### Data extract
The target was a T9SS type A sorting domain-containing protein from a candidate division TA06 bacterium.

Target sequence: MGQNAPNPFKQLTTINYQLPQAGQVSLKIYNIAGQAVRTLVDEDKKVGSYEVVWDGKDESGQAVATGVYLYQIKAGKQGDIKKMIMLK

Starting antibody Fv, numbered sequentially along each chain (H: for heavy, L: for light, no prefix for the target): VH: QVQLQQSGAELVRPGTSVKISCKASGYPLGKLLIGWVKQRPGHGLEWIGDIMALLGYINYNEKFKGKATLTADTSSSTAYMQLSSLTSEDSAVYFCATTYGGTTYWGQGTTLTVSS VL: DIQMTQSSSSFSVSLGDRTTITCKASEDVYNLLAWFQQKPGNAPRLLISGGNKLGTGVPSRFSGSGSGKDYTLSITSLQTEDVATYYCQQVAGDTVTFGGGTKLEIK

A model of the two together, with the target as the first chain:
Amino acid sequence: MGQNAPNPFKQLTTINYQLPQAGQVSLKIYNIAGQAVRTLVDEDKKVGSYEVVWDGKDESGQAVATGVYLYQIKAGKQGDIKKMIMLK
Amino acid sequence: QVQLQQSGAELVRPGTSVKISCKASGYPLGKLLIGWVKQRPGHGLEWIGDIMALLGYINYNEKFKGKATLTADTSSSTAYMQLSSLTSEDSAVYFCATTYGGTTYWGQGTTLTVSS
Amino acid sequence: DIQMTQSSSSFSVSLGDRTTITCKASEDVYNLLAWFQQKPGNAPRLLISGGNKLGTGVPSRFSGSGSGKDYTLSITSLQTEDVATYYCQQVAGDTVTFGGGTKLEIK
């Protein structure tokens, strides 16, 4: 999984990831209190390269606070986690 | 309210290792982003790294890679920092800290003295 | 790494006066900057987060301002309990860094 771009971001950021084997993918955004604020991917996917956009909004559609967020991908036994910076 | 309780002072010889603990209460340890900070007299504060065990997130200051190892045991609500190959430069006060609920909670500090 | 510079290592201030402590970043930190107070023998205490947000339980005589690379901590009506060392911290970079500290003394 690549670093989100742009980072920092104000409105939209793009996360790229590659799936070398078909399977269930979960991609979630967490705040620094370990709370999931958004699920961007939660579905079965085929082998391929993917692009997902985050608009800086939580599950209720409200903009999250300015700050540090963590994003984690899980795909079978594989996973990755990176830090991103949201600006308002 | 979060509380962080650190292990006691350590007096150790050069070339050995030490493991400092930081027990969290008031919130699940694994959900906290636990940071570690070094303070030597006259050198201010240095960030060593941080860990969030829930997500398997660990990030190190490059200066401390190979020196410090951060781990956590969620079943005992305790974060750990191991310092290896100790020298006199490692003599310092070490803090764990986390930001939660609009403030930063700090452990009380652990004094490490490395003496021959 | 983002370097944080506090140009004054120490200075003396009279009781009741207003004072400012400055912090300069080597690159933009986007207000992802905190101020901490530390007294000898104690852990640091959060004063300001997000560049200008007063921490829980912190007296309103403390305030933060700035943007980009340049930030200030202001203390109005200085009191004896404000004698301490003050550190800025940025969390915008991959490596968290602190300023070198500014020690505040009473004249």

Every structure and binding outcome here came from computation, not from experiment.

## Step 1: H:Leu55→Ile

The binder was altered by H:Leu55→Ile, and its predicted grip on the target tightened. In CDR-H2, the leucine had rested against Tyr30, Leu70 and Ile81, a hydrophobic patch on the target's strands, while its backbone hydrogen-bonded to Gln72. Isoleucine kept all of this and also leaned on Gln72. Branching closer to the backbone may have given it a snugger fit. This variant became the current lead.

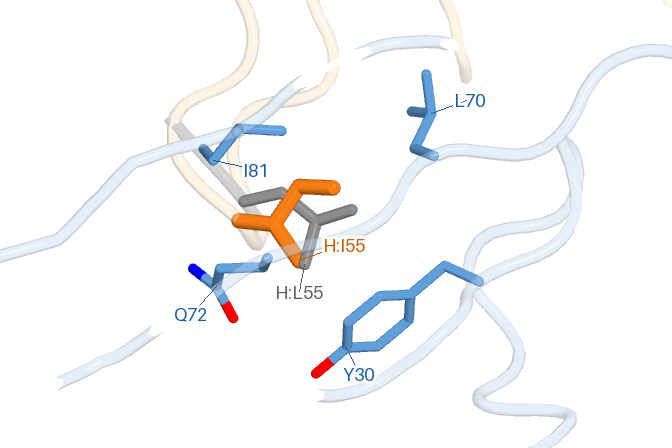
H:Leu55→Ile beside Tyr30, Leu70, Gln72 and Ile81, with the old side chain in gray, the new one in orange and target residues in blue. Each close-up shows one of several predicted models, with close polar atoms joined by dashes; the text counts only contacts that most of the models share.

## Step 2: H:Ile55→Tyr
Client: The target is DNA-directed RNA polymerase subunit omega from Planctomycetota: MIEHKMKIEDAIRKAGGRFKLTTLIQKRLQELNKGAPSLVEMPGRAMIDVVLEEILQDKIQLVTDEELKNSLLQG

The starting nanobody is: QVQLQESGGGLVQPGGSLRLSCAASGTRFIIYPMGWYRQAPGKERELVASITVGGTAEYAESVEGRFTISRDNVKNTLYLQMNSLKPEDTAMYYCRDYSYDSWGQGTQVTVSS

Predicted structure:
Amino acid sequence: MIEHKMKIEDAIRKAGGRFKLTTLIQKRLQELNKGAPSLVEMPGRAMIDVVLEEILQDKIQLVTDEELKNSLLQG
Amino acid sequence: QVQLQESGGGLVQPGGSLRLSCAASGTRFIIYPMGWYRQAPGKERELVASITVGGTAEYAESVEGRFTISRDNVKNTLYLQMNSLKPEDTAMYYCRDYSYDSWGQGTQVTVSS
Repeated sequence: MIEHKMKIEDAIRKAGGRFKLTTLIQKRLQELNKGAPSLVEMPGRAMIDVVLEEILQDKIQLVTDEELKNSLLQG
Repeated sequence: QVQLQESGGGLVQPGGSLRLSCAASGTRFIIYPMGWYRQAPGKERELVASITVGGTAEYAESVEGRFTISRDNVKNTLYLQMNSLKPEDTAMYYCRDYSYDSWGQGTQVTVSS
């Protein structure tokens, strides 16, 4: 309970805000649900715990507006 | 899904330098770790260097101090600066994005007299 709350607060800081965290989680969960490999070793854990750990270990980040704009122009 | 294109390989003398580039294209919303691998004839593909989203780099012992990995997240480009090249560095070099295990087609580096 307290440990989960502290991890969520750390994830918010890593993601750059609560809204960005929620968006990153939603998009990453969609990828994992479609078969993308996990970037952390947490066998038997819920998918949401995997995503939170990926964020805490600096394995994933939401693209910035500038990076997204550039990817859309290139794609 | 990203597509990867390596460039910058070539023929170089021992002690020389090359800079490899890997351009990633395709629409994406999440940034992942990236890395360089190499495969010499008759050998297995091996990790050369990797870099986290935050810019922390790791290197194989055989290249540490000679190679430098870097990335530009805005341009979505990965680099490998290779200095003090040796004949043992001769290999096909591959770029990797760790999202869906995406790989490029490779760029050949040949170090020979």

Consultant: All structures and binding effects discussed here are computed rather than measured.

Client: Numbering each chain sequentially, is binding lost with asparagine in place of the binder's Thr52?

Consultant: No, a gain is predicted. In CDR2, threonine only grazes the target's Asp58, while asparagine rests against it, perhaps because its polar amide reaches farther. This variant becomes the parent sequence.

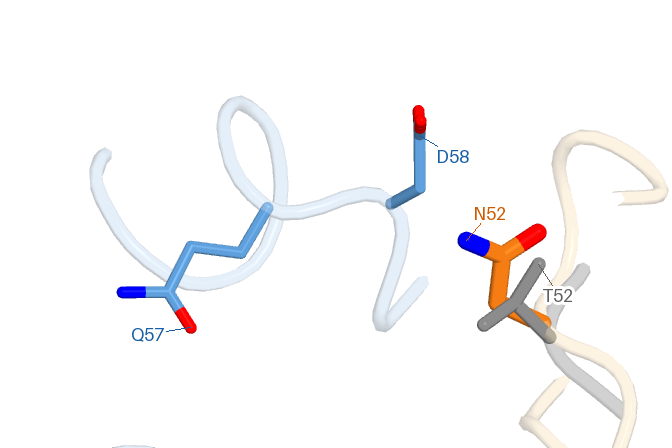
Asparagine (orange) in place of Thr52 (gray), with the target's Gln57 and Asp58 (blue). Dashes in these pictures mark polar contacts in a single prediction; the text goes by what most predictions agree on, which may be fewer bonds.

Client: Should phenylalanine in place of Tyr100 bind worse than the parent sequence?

### Work to complete
Keep both end lines and retype everything in the records above from the line containing "The starting nanobody" through the line containing "Client: Numbering each", exactly, with nothing else.

### Response
The starting nanobody is: QVQLQESGGGLVQPGGSLRLSCAASGTRFIIYPMGWYRQAPGKERELVASITVGGTAEYAESVEGRFTISRDNVKNTLYLQMNSLKPEDTAMYYCRDYSYDSWGQGTQVTVSS

Predicted structure:
Amino acid sequence: MIEHKMKIEDAIRKAGGRFKLTTLIQKRLQELNKGAPSLVEMPGRAMIDVVLEEILQDKIQLVTDEELKNSLLQG
Amino acid sequence: QVQLQESGGGLVQPGGSLRLSCAASGTRFIIYPMGWYRQAPGKERELVASITVGGTAEYAESVEGRFTISRDNVKNTLYLQMNSLKPEDTAMYYCRDYSYDSWGQGTQVTVSS
Repeated sequence: MIEHKMKIEDAIRKAGGRFKLTTLIQKRLQELNKGAPSLVEMPGRAMIDVVLEEILQDKIQLVTDEELKNSLLQG
Repeated sequence: QVQLQESGGGLVQPGGSLRLSCAASGTRFIIYPMGWYRQAPGKERELVASITVGGTAEYAESVEGRFTISRDNVKNTLYLQMNSLKPEDTAMYYCRDYSYDSWGQGTQVTVSS
């Protein structure tokens, strides 16, 4: 309970805000649900715990507006 | 899904330098770790260097101090600066994005007299 709350607060800081965290989680969960490999070793854990750990270990980040704009122009 | 294109390989003398580039294209919303691998004839593909989203780099012992990995997240480009090249560095070099295990087609580096 307290440990989960502290991890969520750390994830918010890593993601750059609560809204960005929620968006990153939603998009990453969609990828994992479609078969993308996990970037952390947490066998038997819920998918949401995997995503939170990926964020805490600096394995994933939401693209910035500038990076997204550039990817859309290139794609 | 990203597509990867390596460039910058070539023929170089021992002690020389090359800079490899890997351009990633395709629409994406999440940034992942990236890395360089190499495969010499008759050998297995091996990790050369990797870099986290935050810019922390790791290197194989055989290249540490000679190679430098870097990335530009805005341009979505990965680099490998290779200095003090040796004949043992001769290999096909591959770029990797760790999202869906995406790989490029490779760029050949040949170090020979």

Consultant: All structures and binding effects discussed here are computed rather than measured.

Client: Numbering each chain sequentially, is binding lost with asparagine in place of the binder's Thr52?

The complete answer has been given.